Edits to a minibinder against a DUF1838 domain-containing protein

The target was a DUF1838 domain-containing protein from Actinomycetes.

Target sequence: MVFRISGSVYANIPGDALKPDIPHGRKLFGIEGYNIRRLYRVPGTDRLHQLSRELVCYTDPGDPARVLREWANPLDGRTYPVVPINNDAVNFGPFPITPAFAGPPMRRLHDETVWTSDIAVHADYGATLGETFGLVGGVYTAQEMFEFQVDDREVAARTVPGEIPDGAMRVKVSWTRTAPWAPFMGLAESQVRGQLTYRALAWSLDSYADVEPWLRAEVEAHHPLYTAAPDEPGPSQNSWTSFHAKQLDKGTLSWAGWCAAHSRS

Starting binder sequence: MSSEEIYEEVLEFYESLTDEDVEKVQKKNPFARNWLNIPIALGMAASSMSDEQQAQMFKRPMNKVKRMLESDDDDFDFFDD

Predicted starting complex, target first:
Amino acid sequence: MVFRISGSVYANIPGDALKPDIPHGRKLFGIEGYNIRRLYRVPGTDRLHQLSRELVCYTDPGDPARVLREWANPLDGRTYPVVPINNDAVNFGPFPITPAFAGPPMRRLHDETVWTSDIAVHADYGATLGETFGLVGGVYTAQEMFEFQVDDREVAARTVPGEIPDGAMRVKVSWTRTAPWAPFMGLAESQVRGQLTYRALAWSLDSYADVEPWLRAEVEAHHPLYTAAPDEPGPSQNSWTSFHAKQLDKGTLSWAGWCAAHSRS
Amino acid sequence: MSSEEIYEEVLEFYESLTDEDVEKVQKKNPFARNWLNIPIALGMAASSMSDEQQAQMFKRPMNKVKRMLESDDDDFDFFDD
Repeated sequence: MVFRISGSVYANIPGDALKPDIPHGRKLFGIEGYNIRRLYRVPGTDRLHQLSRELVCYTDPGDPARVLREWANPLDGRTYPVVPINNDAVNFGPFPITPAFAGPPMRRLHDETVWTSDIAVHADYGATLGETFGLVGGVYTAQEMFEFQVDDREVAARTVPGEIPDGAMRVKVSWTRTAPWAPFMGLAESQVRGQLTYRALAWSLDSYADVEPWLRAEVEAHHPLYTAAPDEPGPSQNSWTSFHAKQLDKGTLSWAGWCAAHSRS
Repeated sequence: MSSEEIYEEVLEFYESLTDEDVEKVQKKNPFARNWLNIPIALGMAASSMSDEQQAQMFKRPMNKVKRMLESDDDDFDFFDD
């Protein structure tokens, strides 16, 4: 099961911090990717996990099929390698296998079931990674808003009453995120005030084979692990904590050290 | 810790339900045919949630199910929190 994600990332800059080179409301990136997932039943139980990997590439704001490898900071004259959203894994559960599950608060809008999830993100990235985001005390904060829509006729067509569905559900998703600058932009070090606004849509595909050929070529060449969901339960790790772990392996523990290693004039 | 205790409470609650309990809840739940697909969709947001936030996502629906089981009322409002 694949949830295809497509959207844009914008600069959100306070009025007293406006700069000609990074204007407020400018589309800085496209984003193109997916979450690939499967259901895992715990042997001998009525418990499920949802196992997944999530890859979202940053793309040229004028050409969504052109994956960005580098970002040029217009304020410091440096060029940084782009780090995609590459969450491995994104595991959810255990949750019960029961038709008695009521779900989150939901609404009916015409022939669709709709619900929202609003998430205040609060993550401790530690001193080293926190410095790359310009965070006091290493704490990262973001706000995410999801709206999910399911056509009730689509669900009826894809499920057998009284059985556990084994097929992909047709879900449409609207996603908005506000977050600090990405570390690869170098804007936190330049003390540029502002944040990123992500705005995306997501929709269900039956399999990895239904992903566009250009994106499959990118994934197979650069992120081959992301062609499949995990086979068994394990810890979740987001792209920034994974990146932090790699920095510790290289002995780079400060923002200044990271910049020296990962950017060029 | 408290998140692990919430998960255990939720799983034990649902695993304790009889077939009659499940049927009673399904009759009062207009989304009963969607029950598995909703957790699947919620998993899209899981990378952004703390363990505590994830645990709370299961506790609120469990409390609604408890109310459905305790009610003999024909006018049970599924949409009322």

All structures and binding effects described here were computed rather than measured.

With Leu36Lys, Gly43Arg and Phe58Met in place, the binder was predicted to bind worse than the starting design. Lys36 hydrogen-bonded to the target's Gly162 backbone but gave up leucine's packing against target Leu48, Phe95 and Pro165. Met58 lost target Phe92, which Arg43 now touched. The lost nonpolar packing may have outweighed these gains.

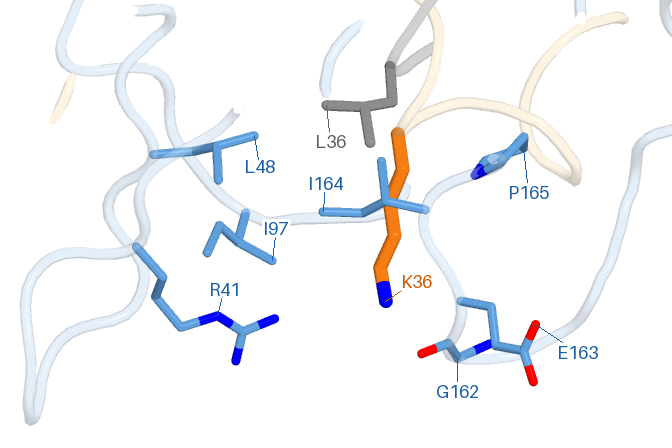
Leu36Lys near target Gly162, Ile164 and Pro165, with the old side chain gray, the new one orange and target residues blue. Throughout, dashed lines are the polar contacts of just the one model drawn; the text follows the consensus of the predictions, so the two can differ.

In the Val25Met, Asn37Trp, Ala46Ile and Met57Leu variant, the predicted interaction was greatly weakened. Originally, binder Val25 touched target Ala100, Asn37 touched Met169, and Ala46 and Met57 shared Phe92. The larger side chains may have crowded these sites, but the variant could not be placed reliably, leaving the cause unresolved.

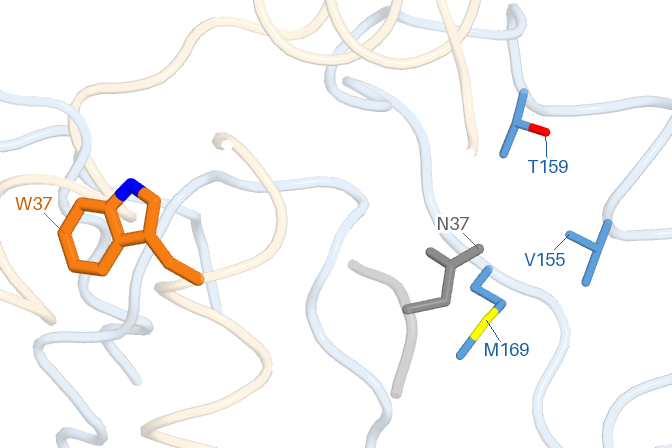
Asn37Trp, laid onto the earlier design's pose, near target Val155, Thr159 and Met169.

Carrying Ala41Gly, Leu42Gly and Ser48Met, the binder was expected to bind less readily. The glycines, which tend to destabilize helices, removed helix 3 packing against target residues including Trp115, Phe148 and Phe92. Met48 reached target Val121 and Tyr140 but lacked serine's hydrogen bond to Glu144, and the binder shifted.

=======

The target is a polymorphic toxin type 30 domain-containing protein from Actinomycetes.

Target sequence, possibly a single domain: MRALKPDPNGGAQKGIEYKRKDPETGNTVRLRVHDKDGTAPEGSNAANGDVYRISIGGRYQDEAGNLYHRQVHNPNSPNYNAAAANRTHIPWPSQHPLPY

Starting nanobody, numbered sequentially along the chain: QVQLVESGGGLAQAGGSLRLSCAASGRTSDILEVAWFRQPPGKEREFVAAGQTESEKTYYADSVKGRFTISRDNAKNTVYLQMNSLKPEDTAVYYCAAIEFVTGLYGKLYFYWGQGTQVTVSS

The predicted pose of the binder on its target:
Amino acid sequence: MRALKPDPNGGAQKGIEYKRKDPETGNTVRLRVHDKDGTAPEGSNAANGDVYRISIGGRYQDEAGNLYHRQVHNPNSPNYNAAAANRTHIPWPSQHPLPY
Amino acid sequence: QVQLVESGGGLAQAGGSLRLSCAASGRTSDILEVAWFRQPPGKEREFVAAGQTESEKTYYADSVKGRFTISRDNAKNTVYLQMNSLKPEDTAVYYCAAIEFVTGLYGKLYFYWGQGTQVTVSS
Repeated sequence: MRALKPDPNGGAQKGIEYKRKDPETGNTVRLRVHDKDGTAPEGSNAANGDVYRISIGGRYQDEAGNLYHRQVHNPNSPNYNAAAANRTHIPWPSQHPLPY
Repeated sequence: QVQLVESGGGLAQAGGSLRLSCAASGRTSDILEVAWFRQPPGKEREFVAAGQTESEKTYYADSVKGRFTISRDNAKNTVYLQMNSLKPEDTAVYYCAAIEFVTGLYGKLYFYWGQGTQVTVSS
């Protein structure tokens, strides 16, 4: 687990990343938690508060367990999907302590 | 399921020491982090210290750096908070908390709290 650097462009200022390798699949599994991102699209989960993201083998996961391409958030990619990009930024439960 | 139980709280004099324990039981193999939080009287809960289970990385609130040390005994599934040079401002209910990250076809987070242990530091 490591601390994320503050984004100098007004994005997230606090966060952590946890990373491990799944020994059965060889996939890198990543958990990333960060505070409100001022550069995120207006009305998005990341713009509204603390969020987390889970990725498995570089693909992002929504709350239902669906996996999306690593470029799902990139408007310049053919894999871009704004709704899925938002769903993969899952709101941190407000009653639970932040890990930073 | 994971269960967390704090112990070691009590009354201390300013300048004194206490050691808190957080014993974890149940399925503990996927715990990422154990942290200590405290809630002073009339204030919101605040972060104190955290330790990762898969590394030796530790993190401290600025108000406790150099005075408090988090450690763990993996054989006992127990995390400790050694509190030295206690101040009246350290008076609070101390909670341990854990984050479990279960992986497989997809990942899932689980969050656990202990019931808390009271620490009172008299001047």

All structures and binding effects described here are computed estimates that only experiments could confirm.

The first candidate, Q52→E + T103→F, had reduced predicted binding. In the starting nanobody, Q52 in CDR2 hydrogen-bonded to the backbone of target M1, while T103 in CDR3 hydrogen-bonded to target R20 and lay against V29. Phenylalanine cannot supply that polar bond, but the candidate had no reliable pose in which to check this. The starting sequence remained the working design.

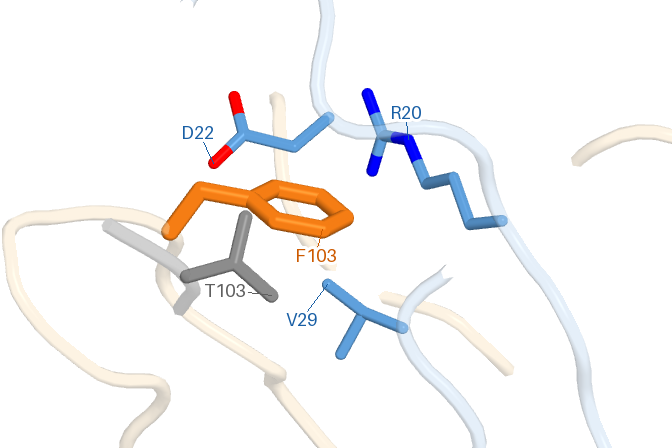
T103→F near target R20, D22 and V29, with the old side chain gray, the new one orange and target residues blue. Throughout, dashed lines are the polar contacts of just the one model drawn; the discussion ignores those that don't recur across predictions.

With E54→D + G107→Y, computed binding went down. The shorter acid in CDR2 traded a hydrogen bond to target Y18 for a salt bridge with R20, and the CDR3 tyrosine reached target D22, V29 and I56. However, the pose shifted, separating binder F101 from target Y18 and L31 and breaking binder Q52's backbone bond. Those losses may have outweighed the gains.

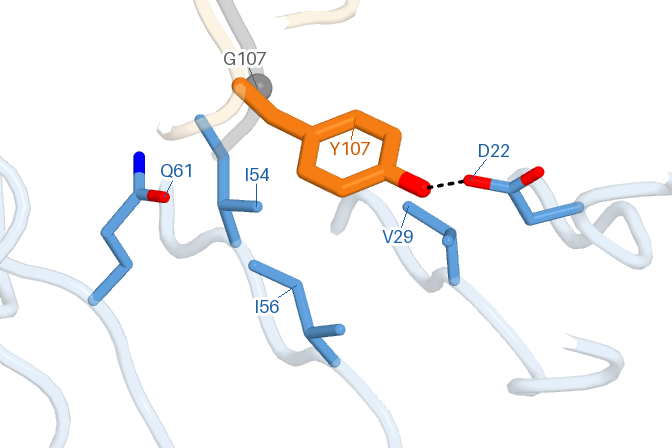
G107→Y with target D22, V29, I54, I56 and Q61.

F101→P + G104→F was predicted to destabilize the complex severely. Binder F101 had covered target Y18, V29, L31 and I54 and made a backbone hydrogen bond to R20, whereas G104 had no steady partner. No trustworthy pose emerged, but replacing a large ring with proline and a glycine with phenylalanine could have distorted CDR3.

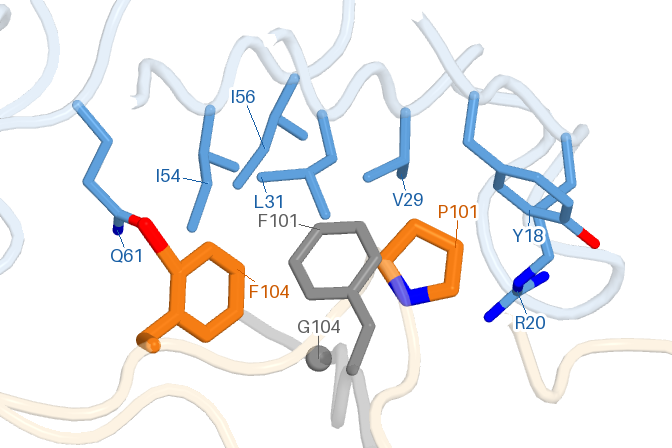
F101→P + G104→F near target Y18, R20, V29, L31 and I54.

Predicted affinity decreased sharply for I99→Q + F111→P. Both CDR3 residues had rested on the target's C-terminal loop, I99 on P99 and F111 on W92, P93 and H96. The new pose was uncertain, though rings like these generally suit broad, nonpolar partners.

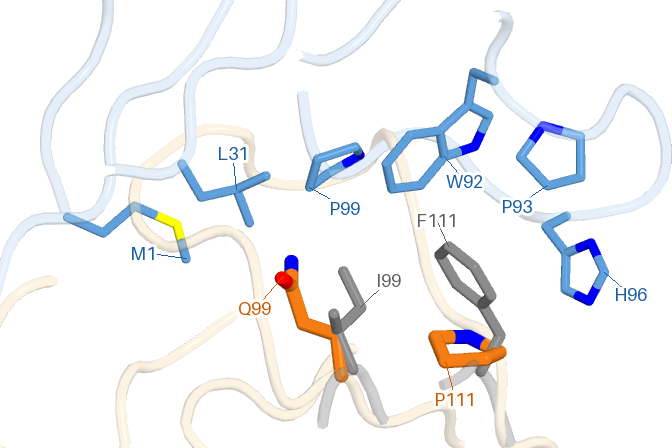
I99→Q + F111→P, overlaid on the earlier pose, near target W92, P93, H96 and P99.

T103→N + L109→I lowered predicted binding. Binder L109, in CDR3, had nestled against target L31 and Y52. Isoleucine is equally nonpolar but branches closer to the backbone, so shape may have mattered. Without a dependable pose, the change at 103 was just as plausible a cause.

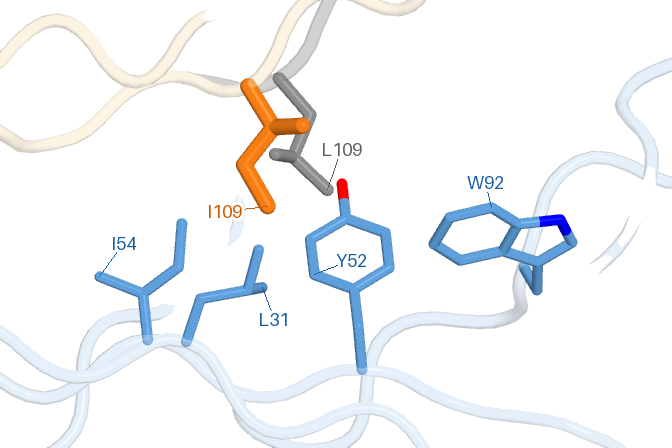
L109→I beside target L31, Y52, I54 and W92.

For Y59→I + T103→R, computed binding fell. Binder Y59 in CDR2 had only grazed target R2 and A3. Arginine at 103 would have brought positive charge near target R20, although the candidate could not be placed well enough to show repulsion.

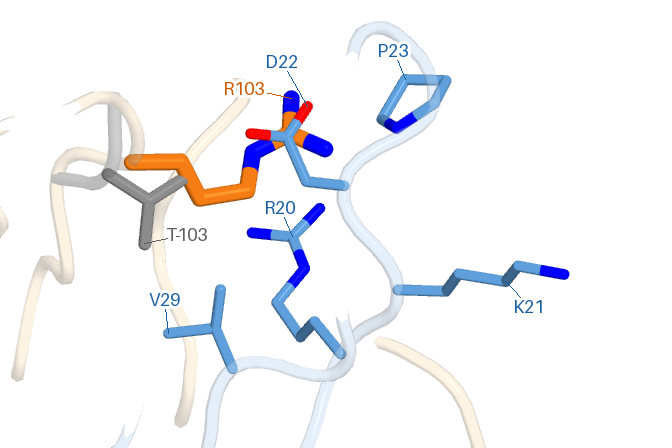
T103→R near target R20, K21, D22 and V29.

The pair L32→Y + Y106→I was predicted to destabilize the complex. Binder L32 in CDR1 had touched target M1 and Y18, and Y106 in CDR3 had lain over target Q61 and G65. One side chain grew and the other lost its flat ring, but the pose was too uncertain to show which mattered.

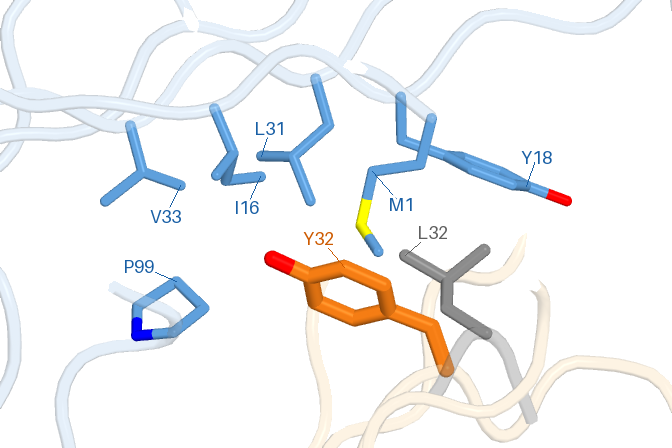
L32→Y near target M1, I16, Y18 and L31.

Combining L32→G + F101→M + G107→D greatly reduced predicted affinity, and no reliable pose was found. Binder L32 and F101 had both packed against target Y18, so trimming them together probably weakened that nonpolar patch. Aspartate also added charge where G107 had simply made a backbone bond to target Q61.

=======

TASK –
Take the material above and output only the lines from the one that contains "With E54→D +" through the one that contains "L109→I beside target L31, Y52, I54 and W92.", ends included and images left out.

RESULT FOR THIS EXERCISE –
With E54→D + G107→Y, computed binding went down. The shorter acid in CDR2 traded a hydrogen bond to target Y18 for a salt bridge with R20, and the CDR3 tyrosine reached target D22, V29 and I56. However, the pose shifted, separating binder F101 from target Y18 and L31 and breaking binder Q52's backbone bond. Those losses may have outweighed the gains.

G107→Y with target D22, V29, I54, I56 and Q61.

F101→P + G104→F was predicted to destabilize the complex severely. Binder F101 had covered target Y18, V29, L31 and I54 and made a backbone hydrogen bond to R20, whereas G104 had no steady partner. No trustworthy pose emerged, but replacing a large ring with proline and a glycine with phenylalanine could have distorted CDR3.

F101→P + G104→F near target Y18, R20, V29, L31 and I54.

Predicted affinity decreased sharply for I99→Q + F111→P. Both CDR3 residues had rested on the target's C-terminal loop, I99 on P99 and F111 on W92, P93 and H96. The new pose was uncertain, though rings like these generally suit broad, nonpolar partners.

I99→Q + F111→P, overlaid on the earlier pose, near target W92, P93, H96 and P99.

T103→N + L109→I lowered predicted binding. Binder L109, in CDR3, had nestled against target L31 and Y52. Isoleucine is equally nonpolar but branches closer to the backbone, so shape may have mattered. Without a dependable pose, the change at 103 was just as plausible a cause.

L109→I beside target L31, Y52, I54 and W92.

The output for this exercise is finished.